=== AVAILABLE DATA ===
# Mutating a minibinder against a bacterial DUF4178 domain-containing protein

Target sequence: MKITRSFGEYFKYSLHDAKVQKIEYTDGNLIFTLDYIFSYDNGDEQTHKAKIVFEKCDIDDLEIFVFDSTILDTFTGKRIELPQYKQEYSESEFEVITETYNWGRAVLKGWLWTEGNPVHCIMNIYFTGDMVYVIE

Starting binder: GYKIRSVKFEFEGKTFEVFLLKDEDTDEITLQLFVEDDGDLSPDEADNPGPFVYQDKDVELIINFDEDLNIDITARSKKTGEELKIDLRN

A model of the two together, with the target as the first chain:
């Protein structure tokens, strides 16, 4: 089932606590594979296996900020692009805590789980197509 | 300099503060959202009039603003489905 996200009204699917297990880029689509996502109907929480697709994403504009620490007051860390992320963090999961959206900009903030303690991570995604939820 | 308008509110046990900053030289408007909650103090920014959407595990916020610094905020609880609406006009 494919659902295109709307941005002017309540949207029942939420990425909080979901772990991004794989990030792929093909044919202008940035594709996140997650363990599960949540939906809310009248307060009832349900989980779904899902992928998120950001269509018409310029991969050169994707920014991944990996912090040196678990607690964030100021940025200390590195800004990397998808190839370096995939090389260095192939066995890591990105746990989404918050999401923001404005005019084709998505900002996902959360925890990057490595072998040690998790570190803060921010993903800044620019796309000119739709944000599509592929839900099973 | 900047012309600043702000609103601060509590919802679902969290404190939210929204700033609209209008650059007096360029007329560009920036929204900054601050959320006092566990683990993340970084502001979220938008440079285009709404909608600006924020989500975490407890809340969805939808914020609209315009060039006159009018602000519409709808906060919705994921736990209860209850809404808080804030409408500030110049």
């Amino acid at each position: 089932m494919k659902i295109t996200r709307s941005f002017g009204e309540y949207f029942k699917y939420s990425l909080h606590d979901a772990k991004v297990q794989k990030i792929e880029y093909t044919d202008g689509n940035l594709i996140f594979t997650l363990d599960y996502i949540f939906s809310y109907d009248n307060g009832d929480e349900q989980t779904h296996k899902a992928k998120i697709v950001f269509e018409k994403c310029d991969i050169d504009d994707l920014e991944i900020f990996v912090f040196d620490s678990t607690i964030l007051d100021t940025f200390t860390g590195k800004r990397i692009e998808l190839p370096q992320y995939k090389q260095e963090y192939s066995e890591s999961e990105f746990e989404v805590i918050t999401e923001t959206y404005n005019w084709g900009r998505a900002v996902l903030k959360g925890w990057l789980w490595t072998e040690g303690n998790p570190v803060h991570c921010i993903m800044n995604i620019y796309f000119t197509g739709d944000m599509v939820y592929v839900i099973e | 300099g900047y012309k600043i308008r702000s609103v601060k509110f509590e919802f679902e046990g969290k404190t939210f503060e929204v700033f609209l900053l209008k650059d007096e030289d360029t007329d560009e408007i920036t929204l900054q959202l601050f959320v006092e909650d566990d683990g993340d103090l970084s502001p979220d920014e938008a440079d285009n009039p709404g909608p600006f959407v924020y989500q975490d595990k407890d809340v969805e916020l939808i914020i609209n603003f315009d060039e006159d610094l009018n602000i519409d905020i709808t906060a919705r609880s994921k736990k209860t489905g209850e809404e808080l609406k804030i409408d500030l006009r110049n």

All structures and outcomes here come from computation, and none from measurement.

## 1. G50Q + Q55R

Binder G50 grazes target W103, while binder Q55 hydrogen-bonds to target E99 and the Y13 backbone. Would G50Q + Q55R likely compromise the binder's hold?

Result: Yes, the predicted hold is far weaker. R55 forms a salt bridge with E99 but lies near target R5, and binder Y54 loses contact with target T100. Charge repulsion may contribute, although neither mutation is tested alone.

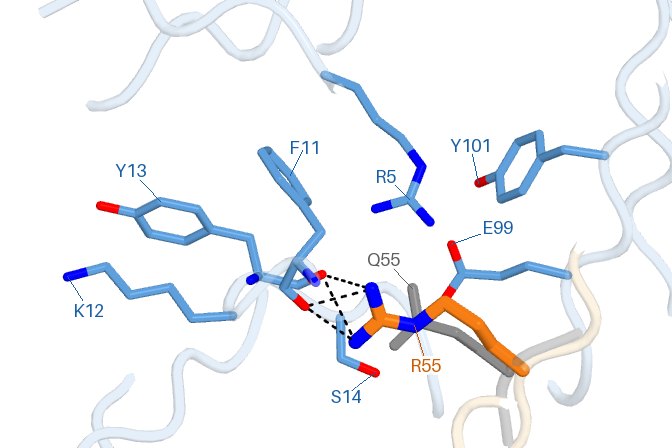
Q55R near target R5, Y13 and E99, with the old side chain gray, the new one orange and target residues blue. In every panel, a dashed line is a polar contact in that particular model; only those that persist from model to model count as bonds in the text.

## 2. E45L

=== ASSIGNMENT ===
Please write out the lines from the one that holds "All structures and" through the end of the material, both ends included, exactly and with no pictures.

=== ANSWER TO THE EXERCISE ===
All structures and outcomes here come from computation, and none from measurement.

## 1. G50Q + Q55R

Binder G50 grazes target W103, while binder Q55 hydrogen-bonds to target E99 and the Y13 backbone. Would G50Q + Q55R likely compromise the binder's hold?

Result: Yes, the predicted hold is far weaker. R55 forms a salt bridge with E99 but lies near target R5, and binder Y54 loses contact with target T100. Charge repulsion may contribute, although neither mutation is tested alone.

Q55R near target R5, Y13 and E99, with the old side chain gray, the new one orange and target residues blue. In every panel, a dashed line is a polar contact in that particular model; only those that persist from model to model count as bonds in the text.

## 2. E45L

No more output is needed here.